There's another characteristic problem that can affect programs run by cron as compared with the command line (other than the interpretation of '%' signs described by Robert Gamble).
That difference is in the environment. If the program run relies on special environment variables, then it will work when you run it from the command line, with the environment you normally use, and it will likely work if you run it with at because that captures the environment when you create the job. But cron does no special environment setting.
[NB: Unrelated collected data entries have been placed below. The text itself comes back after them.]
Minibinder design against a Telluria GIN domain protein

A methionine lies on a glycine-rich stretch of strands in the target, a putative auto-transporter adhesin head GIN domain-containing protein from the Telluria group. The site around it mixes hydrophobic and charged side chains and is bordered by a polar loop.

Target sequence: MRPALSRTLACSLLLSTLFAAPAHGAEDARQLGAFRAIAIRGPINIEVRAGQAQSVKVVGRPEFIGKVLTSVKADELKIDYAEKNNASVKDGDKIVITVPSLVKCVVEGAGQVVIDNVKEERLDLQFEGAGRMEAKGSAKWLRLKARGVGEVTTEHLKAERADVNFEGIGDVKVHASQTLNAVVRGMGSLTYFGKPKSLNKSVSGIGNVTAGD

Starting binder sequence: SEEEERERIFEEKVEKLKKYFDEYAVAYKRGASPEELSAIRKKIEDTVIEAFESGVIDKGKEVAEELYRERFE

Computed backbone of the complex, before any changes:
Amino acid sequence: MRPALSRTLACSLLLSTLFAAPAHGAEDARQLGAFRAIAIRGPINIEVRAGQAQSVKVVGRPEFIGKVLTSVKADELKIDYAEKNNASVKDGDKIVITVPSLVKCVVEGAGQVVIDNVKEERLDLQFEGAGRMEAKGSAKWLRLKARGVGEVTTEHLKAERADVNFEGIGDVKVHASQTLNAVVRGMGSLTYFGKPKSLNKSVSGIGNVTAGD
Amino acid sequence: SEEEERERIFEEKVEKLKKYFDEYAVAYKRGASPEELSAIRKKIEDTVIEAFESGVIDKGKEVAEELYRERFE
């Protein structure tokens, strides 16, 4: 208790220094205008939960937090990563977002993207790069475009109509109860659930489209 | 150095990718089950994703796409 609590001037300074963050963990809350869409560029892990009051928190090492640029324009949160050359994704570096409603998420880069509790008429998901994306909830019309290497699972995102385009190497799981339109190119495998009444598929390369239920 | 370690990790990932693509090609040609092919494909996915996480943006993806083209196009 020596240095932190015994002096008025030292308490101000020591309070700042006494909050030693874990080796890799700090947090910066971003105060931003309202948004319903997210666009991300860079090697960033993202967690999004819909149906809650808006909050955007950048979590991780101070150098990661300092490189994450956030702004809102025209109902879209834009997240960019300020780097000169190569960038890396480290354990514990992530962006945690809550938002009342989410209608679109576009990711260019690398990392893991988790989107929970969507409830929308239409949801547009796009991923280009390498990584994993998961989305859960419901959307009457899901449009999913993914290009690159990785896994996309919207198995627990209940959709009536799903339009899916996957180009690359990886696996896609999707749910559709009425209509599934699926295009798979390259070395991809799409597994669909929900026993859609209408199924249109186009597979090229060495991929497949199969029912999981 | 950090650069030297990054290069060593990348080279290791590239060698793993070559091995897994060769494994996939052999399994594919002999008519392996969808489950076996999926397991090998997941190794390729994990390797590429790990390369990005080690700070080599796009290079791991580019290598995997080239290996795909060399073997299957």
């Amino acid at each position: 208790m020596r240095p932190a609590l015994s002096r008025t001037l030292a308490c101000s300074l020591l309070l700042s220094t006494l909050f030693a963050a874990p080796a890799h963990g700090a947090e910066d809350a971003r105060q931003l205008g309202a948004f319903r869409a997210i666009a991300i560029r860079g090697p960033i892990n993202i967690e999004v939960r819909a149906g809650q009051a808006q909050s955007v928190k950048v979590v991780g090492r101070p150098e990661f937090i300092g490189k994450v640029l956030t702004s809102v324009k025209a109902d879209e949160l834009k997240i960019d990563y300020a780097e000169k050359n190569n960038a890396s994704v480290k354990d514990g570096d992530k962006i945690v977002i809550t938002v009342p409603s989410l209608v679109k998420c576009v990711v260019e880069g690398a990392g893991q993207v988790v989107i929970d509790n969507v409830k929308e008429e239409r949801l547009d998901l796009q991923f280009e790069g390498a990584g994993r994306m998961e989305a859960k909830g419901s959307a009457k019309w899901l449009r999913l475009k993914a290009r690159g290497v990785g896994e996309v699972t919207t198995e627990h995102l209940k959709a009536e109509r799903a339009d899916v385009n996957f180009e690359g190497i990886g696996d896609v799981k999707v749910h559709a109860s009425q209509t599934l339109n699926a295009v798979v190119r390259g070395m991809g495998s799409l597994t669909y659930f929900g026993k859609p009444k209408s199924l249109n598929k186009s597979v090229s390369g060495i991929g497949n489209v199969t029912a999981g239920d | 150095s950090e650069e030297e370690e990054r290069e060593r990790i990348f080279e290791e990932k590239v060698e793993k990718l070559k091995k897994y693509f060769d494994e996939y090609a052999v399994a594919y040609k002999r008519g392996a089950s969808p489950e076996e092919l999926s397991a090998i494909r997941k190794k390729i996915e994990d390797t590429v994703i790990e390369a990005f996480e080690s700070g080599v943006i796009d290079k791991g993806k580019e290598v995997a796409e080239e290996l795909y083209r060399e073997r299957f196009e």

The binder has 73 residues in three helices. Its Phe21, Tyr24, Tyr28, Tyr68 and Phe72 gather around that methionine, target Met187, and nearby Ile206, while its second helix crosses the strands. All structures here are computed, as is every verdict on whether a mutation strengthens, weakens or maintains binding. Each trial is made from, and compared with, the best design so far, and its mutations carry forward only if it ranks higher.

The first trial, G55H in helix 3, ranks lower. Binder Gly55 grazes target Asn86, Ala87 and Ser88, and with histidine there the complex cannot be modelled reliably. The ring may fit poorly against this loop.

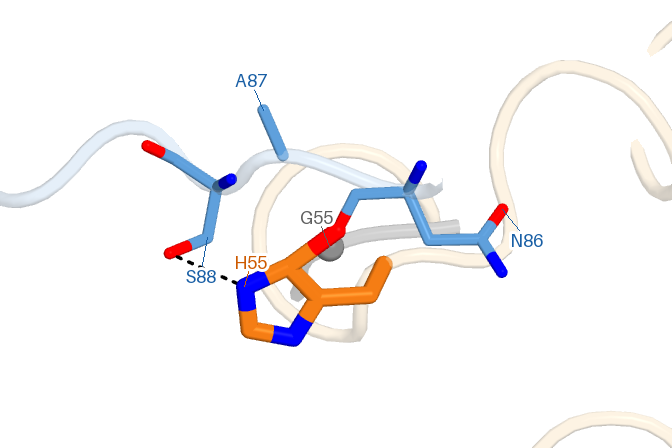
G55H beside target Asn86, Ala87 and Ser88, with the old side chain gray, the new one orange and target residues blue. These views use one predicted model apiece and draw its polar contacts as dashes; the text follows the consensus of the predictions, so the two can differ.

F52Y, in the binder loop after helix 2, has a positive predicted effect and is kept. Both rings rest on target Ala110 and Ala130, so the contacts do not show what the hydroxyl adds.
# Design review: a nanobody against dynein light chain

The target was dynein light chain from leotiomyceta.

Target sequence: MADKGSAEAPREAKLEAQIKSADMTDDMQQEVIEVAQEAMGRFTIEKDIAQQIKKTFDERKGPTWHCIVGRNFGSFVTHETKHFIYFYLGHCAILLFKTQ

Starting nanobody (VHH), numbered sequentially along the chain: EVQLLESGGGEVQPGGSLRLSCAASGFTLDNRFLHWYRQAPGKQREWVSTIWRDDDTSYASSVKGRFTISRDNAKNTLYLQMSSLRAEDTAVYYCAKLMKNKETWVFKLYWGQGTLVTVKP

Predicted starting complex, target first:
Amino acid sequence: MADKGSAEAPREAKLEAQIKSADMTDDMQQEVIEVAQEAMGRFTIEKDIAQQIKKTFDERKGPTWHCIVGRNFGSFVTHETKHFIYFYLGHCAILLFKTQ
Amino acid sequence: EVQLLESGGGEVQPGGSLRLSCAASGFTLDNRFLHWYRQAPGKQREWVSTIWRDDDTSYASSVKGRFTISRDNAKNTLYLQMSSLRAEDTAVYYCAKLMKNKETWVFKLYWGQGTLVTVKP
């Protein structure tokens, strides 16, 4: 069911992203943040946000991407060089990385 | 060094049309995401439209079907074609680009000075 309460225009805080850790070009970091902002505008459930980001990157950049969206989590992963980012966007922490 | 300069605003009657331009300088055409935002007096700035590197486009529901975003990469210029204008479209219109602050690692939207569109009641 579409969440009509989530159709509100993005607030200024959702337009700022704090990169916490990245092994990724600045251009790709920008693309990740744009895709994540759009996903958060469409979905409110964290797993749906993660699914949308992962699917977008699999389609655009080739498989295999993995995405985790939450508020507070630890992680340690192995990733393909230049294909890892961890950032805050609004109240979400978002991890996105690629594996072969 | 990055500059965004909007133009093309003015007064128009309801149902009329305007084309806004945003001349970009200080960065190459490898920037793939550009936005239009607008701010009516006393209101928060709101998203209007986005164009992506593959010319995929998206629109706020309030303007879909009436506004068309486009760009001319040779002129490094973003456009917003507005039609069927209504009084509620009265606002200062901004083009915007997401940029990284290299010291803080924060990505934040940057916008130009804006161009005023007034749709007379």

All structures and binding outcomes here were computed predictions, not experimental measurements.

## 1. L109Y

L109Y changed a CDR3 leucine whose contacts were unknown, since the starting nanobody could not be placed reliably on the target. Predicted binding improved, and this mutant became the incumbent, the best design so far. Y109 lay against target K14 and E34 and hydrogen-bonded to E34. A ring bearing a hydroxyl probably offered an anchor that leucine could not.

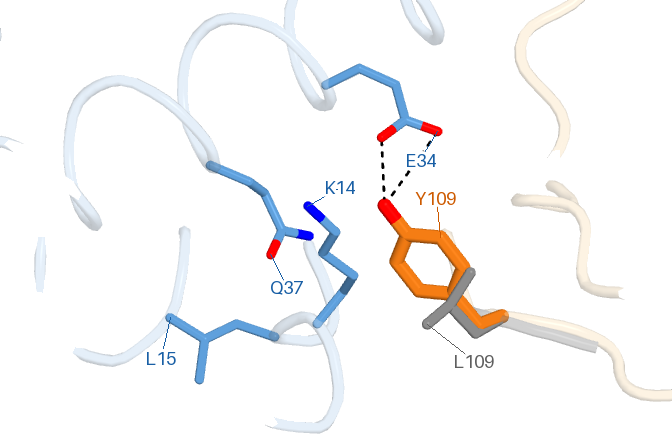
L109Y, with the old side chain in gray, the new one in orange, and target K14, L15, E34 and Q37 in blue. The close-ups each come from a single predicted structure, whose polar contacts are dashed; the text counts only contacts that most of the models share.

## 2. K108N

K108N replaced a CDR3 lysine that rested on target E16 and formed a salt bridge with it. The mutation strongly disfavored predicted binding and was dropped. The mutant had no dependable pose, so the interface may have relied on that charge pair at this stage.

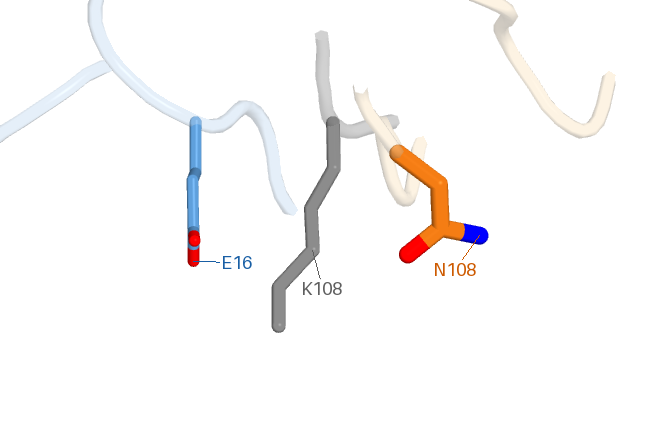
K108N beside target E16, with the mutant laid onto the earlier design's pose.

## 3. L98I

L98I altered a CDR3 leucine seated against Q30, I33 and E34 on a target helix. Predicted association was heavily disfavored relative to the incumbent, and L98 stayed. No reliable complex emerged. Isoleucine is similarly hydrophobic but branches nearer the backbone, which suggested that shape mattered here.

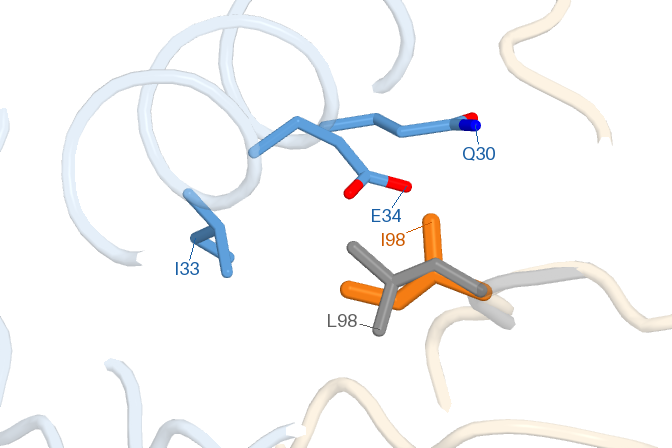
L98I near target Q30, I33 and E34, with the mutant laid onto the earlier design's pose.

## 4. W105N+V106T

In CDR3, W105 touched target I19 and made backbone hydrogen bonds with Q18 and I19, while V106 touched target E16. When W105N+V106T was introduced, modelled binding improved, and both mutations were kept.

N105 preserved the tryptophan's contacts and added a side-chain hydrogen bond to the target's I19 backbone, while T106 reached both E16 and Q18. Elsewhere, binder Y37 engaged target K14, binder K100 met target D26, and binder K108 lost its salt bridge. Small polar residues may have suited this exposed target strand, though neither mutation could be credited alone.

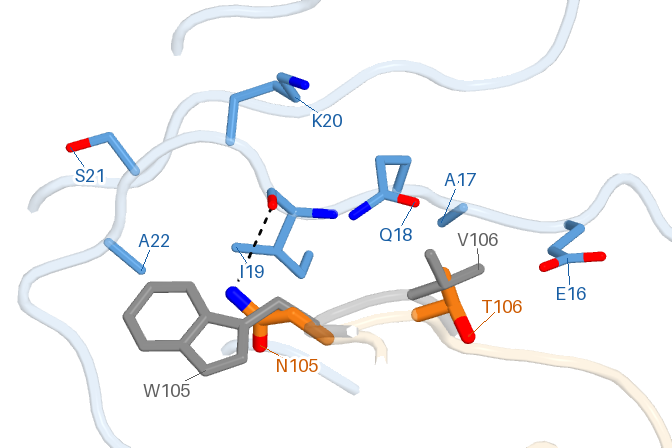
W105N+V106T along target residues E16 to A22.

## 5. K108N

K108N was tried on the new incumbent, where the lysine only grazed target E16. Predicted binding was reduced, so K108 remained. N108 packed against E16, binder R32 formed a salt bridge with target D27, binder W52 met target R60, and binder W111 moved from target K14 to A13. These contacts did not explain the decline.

I habitually, therefore, configure cron to run scripts by absolute pathname, and that script does the environment setting that I need (adds my $HOME/bin directory to PATH, for example). I even have a standardized infrastructure for this - a shell script that sets the environment and runs other programs.
# @(#)$Id: crontab,v 4.2 2007/09/17 02:41:00 jleffler Exp $
# Crontab file for Home Directory for Jonathan Leffler (JL)
#-----------------------------------------------------------------------------
#Min Hour Day Month Weekday Command
#-----------------------------------------------------------------------------
0 * * * * /usr/bin/ksh /work1/jleffler/bin/Cron/hourly
1 1 * * * /usr/bin/ksh /work1/jleffler/bin/Cron/daily
23 1 * * 1-5 /usr/bin/ksh /work1/jleffler/bin/Cron/weekday
2 3 * * 0 /usr/bin/ksh /work1/jleffler/bin/Cron/weekly
21 3 1 * * /usr/bin/ksh /work1/jleffler/bin/Cron/monthly
The script in /work1/jleffler/bin/Cron sets the environment and then runs the script of the same name in /work1/jleffler/bin to do the real work. The names in the Cron sub-directory are actually all links to the same script.